Exercise prompt:
Word for word, restate the lines from the top of the records below through the line with "Leu104→Tyr with target", both included, with no pictures in the result.

--

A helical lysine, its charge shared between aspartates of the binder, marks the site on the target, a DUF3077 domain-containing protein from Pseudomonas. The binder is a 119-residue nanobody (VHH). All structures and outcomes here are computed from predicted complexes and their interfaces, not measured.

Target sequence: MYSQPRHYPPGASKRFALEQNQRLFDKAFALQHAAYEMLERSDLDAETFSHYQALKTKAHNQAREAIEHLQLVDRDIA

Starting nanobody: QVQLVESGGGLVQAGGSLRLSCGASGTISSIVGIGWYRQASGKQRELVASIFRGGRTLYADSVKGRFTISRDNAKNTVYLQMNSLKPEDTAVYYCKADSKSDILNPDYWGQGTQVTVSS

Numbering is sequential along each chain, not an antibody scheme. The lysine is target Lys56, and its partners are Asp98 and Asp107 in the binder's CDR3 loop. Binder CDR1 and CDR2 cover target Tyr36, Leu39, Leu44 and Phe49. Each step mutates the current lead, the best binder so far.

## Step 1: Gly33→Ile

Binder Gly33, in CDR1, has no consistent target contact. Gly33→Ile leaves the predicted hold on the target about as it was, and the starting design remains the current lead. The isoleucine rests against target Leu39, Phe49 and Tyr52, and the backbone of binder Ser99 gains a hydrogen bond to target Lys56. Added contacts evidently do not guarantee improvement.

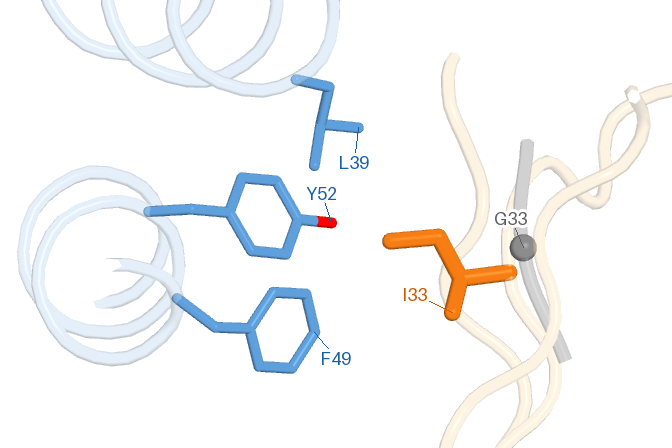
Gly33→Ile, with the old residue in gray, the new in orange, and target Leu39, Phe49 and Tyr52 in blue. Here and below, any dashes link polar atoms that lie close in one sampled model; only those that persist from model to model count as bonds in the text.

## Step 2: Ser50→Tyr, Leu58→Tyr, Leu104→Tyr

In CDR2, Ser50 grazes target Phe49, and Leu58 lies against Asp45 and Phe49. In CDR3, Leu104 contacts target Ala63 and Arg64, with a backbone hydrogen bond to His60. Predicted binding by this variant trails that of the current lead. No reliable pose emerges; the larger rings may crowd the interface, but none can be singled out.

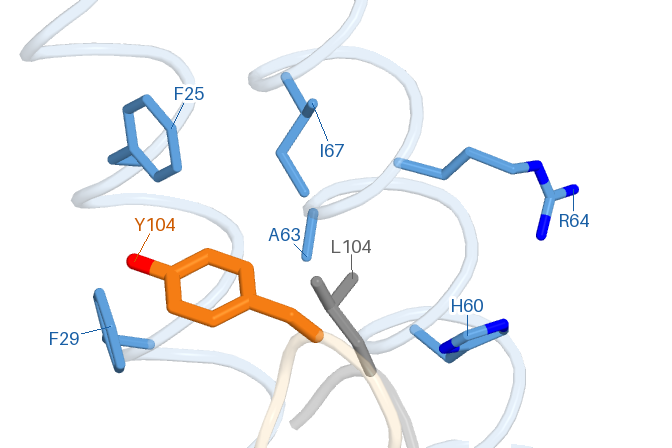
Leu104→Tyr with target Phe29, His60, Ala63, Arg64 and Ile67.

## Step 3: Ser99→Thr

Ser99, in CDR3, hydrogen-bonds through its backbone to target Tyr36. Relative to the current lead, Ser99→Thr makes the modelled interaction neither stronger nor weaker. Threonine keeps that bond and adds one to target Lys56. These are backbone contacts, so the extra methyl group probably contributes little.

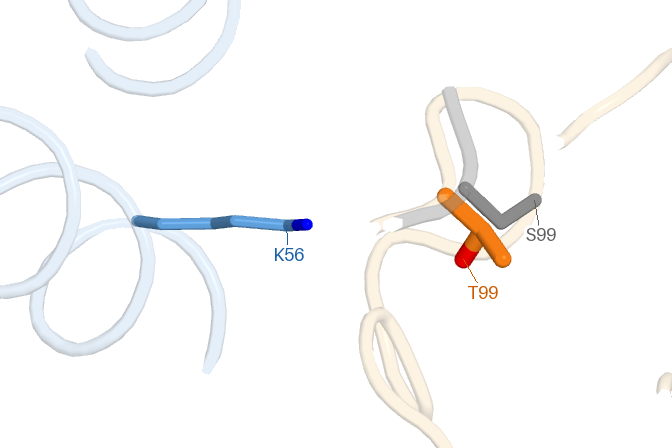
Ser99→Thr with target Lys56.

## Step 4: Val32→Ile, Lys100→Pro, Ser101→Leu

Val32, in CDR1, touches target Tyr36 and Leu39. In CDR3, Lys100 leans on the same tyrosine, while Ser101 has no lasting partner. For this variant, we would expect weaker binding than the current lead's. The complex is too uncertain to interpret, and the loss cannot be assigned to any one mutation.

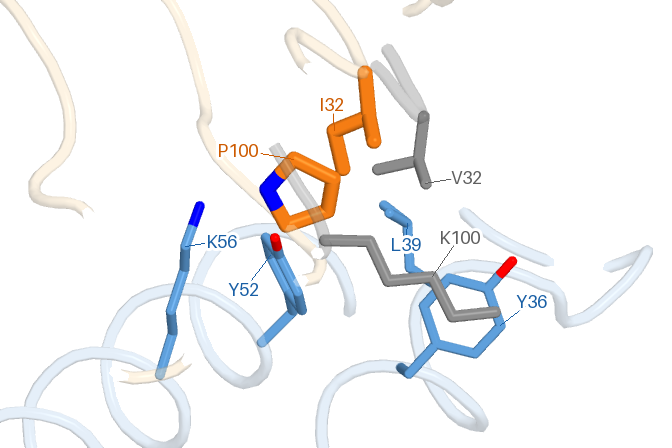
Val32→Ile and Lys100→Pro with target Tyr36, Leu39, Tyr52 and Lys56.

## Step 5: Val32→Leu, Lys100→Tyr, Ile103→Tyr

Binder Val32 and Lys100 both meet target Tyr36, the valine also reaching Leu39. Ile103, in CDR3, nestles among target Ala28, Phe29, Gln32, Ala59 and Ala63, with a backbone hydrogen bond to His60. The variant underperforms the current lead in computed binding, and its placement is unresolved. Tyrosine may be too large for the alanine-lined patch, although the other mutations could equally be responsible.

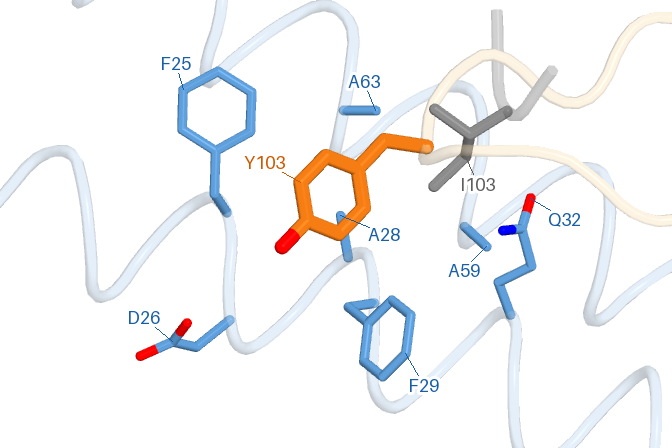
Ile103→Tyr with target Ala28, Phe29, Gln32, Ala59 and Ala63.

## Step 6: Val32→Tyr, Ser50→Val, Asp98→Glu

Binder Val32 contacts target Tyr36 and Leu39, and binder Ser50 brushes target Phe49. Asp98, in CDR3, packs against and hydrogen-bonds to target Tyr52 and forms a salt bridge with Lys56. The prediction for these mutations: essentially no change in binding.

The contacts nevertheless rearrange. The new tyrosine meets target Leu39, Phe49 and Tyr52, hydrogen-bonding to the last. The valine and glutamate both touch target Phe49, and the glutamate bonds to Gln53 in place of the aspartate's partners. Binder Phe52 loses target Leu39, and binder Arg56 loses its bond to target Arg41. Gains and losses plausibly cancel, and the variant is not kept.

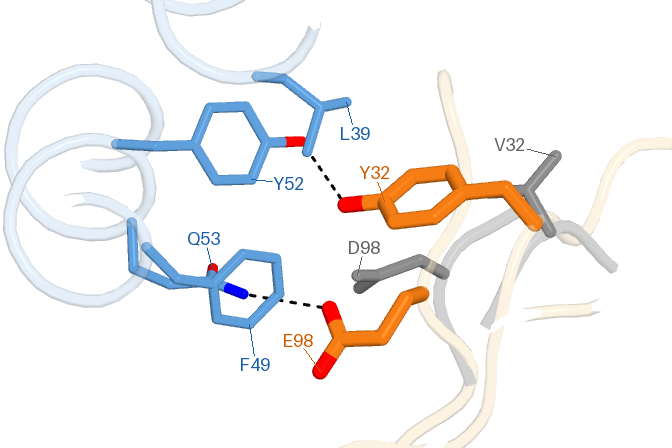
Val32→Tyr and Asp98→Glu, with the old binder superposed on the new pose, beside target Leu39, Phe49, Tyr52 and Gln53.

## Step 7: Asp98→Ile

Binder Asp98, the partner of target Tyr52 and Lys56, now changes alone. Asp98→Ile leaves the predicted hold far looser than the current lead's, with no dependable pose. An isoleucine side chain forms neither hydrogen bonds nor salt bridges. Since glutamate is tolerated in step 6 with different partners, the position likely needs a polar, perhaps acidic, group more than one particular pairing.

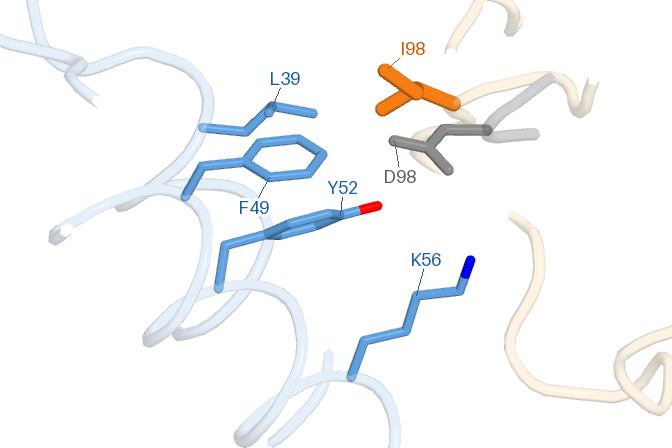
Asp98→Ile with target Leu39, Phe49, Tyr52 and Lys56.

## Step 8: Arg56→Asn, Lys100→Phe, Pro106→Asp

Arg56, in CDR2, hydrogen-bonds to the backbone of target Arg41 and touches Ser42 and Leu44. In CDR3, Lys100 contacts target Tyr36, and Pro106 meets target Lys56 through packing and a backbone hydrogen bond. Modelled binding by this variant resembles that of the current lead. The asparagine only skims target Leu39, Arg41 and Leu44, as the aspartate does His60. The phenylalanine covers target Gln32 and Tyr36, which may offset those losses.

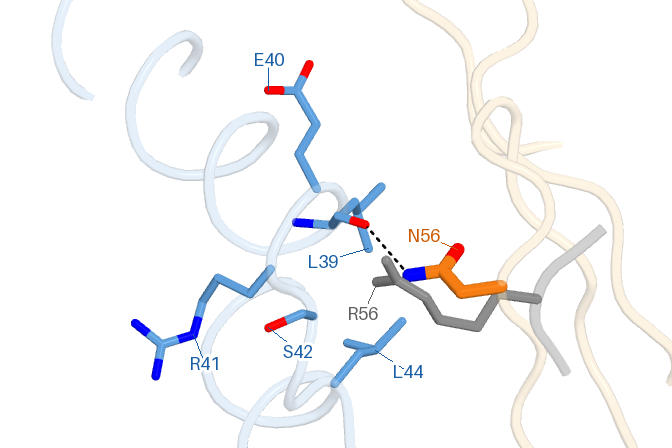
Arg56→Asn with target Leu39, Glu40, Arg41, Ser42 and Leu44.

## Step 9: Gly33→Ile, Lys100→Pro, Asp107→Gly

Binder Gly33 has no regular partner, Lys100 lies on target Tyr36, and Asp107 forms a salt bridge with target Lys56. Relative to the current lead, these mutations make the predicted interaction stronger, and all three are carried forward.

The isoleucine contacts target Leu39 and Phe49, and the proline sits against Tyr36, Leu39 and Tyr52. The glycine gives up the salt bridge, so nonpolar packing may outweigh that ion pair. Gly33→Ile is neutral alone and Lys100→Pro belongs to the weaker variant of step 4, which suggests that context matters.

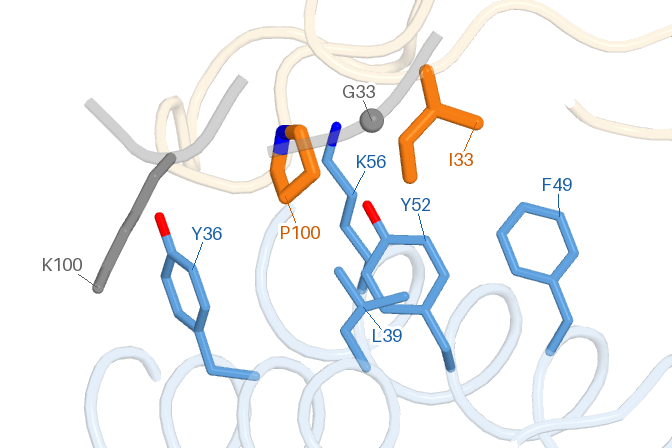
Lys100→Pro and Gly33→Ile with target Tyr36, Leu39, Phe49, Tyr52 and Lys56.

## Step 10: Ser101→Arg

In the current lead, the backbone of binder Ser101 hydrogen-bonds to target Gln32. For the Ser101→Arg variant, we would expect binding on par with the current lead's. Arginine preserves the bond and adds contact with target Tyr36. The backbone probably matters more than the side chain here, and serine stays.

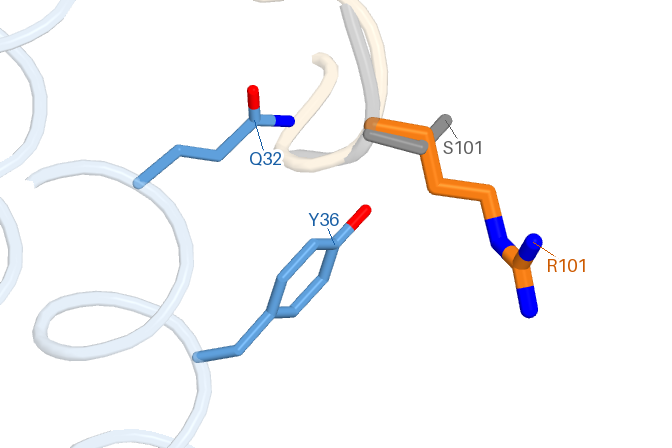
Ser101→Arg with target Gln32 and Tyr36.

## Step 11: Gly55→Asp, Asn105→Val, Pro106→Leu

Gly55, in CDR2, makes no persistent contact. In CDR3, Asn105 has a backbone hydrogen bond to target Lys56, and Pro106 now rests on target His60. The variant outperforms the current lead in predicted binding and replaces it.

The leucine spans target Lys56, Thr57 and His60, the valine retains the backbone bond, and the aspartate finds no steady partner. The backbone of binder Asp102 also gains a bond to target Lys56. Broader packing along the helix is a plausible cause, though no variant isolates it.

--

Result of this exercise:
A helical lysine, its charge shared between aspartates of the binder, marks the site on the target, a DUF3077 domain-containing protein from Pseudomonas. The binder is a 119-residue nanobody (VHH). All structures and outcomes here are computed from predicted complexes and their interfaces, not measured.

Target sequence: MYSQPRHYPPGASKRFALEQNQRLFDKAFALQHAAYEMLERSDLDAETFSHYQALKTKAHNQAREAIEHLQLVDRDIA

Starting nanobody: QVQLVESGGGLVQAGGSLRLSCGASGTISSIVGIGWYRQASGKQRELVASIFRGGRTLYADSVKGRFTISRDNAKNTVYLQMNSLKPEDTAVYYCKADSKSDILNPDYWGQGTQVTVSS

Numbering is sequential along each chain, not an antibody scheme. The lysine is target Lys56, and its partners are Asp98 and Asp107 in the binder's CDR3 loop. Binder CDR1 and CDR2 cover target Tyr36, Leu39, Leu44 and Phe49. Each step mutates the current lead, the best binder so far.

## Step 1: Gly33→Ile

Binder Gly33, in CDR1, has no consistent target contact. Gly33→Ile leaves the predicted hold on the target about as it was, and the starting design remains the current lead. The isoleucine rests against target Leu39, Phe49 and Tyr52, and the backbone of binder Ser99 gains a hydrogen bond to target Lys56. Added contacts evidently do not guarantee improvement.

Gly33→Ile, with the old residue in gray, the new in orange, and target Leu39, Phe49 and Tyr52 in blue. Here and below, any dashes link polar atoms that lie close in one sampled model; only those that persist from model to model count as bonds in the text.

## Step 2: Ser50→Tyr, Leu58→Tyr, Leu104→Tyr

In CDR2, Ser50 grazes target Phe49, and Leu58 lies against Asp45 and Phe49. In CDR3, Leu104 contacts target Ala63 and Arg64, with a backbone hydrogen bond to His60. Predicted binding by this variant trails that of the current lead. No reliable pose emerges; the larger rings may crowd the interface, but none can be singled out.

Leu104→Tyr with target Phe29, His60, Ala63, Arg64 and Ile67.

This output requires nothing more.